Thanking again everyone who supported him during his trial and came back again (“It’s one thing when they see you off quickly and you just hear applause, and another when you can talk to people”), Dmitriyev invites everyone on a short excursion:
“It has somehow happened that when people have come to my trial, they also absorb information about the repressions that took place here. Today we’ll make a trip to the Zaretsk cemetery [where the official memorial to Soviet victims of political repression stands] and I’ll talk about how these graves appeared and who [is buried there]”.
Dmitriyev carries on his good work
The trip is not planned to take long: in Petrozavodsk it is the coldest day of this winter, with thermometers showing minus 27 degrees.
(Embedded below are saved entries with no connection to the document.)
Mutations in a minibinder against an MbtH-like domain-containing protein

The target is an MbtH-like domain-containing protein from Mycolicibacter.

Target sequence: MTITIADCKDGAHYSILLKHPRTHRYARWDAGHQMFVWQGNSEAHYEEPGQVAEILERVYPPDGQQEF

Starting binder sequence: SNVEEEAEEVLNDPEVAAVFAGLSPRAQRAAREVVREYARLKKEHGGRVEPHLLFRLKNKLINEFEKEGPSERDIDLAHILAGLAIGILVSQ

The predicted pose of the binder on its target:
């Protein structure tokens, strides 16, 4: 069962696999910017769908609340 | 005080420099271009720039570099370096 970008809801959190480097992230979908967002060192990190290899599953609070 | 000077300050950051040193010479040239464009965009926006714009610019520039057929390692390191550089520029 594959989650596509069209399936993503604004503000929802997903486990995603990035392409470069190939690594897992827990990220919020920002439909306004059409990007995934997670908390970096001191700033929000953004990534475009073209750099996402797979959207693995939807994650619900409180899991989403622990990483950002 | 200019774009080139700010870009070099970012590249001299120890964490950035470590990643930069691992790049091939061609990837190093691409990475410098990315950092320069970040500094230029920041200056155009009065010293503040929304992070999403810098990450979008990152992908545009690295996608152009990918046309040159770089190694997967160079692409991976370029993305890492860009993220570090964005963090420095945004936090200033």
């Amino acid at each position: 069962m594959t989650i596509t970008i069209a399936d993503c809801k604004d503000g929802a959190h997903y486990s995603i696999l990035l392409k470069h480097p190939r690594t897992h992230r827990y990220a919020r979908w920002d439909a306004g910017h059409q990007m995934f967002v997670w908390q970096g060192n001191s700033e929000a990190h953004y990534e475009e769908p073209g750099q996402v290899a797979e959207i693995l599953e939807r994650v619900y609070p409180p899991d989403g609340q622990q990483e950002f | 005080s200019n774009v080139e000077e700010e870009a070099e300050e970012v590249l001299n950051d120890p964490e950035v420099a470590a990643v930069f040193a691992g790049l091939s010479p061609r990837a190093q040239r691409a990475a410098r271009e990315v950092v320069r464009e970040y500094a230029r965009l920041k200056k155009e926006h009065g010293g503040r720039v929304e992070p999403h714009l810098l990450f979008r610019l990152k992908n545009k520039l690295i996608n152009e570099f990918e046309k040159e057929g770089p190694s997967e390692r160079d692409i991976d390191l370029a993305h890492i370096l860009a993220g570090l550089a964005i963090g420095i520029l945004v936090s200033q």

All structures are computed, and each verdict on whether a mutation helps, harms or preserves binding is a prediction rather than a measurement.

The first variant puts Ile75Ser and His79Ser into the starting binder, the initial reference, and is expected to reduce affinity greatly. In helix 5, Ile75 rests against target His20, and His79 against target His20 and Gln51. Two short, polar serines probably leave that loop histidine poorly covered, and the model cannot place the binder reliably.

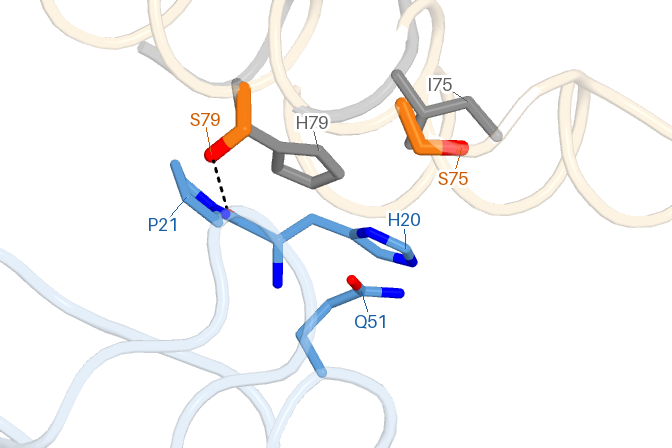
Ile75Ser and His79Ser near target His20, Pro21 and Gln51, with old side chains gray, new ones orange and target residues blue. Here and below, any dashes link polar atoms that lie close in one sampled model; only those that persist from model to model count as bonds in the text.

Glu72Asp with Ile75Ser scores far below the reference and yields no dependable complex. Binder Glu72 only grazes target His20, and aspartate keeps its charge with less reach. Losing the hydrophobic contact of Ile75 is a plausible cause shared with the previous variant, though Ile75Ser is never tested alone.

The memorial at the Zaretsk cemetery is covered in snow: the last time there was such a crowd there was on 30 October, on the memorial day for the victims of political repression. So the first thing the visitors do is to clear the snow from the graves, to read the names of the people buried there. More than a quarter century has passed since the remains of political prisoners shot near Petrozavodsk have found their final resting place.

Visitors at the Zaretsk cemetery. Photo courtesy of the author.“This is the first row of graves we found, 13 coffins,” Dmitriyev begins, talking about their work in 1990-1992, “and then we found six more. We picked them like mushrooms in the quarry beside the Sulazhgorsky [Karelian: Suoluzmägi] brickworks. We shovelled sand from the quarry and the bones just fell out of it and we collected them in bags. We spent two years working on them to prove that they were the remains of Stalin’s victims, and then we were allowed to re-bury them here.”
Anatoly Razumov, the historian and archaeologist who heads the “Returned Names” Centre at Russia’s National Library is a friend of Dmitriyev and his partner on many expeditions. Razumov tells the visitors that, according to his sources, newly independent Russia’s first official ceremony to bury Stalinist victims was held here, in 1992.
5 March: this article has been updated to reflect that the forensic analysis received by Petrozavodsk court also stated that the images of Dmitriyev's adopted daughter were not pornographic.